O’Reilly: Another [small but] major class that spans several GI malignancies is DNA damage repair gene alterations with BRCA1 and BRCA2 and maybe more speculatively, ATM. [These can have] counterparts that [may] result in pathogenic somatic alterations that can have actionability with platinum drugs and PARP inhibitors in patients with pancreas cancer, biliary cancer, and occasionally gastric cancer and CRC.

What is your main message for your academic and community colleagues?

O’Reilly: Think broadly. Ideally, every patient in whom there’s consideration for treatment [should have] germline testing, tumor-based sequencing, and perhaps liquid biopsy. Where there isn’t tissue, we should consider liquid biopsy. Try to match this with a clinical context, because findings related to [factors like] RAS, age, tumor location, and family history can enrich for specific settings.

Weinberg: Drugs, including the antibody zolbetuximab and other antibodies, ADCs, and CAR T cells [may target CLDN18.2]. This may be a good and actionable novel target in upper GI and pancreatic cancers. We are involved in multiple studies targeting NRG1 fusions with HER2 and HER3 antibodies. Historically, we haven’t tested for these routinely, but now that we have different clinical trials open at our [clinic], we’re always looking for those patients.

When I’m seeing a patient for a second or third opinion, 1 of the first questions I ask is: What molecular profiling have they had? Have they had appropriate germline testing? Do we have tissue available for profiling? If not, should we send a liquid biopsy? That’s often what we do because we don’t want to miss the opportunity for a matched therapy, like EGFR inhibitors for [targets that predict a] lack of benefit, like RASmutations. We are always looking for clinical trials and finding the right trial for the right patient.

O’Reilly: RAS is now actionable and is not just a negative predictive biomarker. It is hopefully a positive predictive biomarker.

Disclosures: Dr Weinberg consults on advisory boards and speaks for Merus.

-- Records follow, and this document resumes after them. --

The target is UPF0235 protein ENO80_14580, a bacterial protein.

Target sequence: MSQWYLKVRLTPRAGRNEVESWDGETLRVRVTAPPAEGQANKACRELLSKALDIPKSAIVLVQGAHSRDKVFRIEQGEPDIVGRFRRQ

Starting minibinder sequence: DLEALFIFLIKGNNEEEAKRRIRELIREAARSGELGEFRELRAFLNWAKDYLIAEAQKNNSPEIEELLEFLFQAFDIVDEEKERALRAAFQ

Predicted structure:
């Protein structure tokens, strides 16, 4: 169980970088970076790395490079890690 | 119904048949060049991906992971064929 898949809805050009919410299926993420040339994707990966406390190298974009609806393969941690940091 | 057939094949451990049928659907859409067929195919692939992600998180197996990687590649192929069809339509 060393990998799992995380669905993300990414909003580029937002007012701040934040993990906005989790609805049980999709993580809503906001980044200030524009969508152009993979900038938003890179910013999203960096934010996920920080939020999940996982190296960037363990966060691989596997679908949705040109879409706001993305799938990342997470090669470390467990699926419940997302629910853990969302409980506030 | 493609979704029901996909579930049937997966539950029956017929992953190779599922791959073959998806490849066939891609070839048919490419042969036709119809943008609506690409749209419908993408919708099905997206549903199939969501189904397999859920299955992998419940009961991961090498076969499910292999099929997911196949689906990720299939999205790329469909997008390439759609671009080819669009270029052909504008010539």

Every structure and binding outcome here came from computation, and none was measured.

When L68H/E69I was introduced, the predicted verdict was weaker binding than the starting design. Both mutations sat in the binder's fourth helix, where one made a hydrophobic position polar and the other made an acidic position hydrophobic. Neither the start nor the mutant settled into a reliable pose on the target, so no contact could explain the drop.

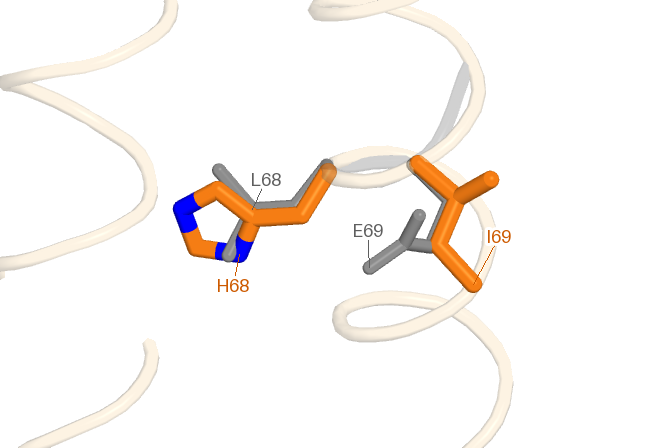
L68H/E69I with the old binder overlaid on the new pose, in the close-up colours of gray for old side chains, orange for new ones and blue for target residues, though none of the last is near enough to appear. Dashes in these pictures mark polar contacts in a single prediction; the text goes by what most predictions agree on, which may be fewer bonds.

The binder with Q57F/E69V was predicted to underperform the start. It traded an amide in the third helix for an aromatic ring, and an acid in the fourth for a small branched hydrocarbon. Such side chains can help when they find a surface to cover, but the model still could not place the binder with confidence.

Dr O'Reilly disclosed research funding to institution for Genentech/Roche, BioNTech, AstraZeneca, Arcus, Elicio, Parker Institute, NIH/NCI, and Pertzye; and consulting/DSMB for Boehringer Ingelheim, BioNTech, Ipsen, Merck, Novartis, AstraZeneca, BioSapien, Astellas, Thetis, Autem, Neogene, BMS, Tempus, Fibrogen, Merus, Agios (spouse), Genentech-Roche (spouse), Eisai (spouse).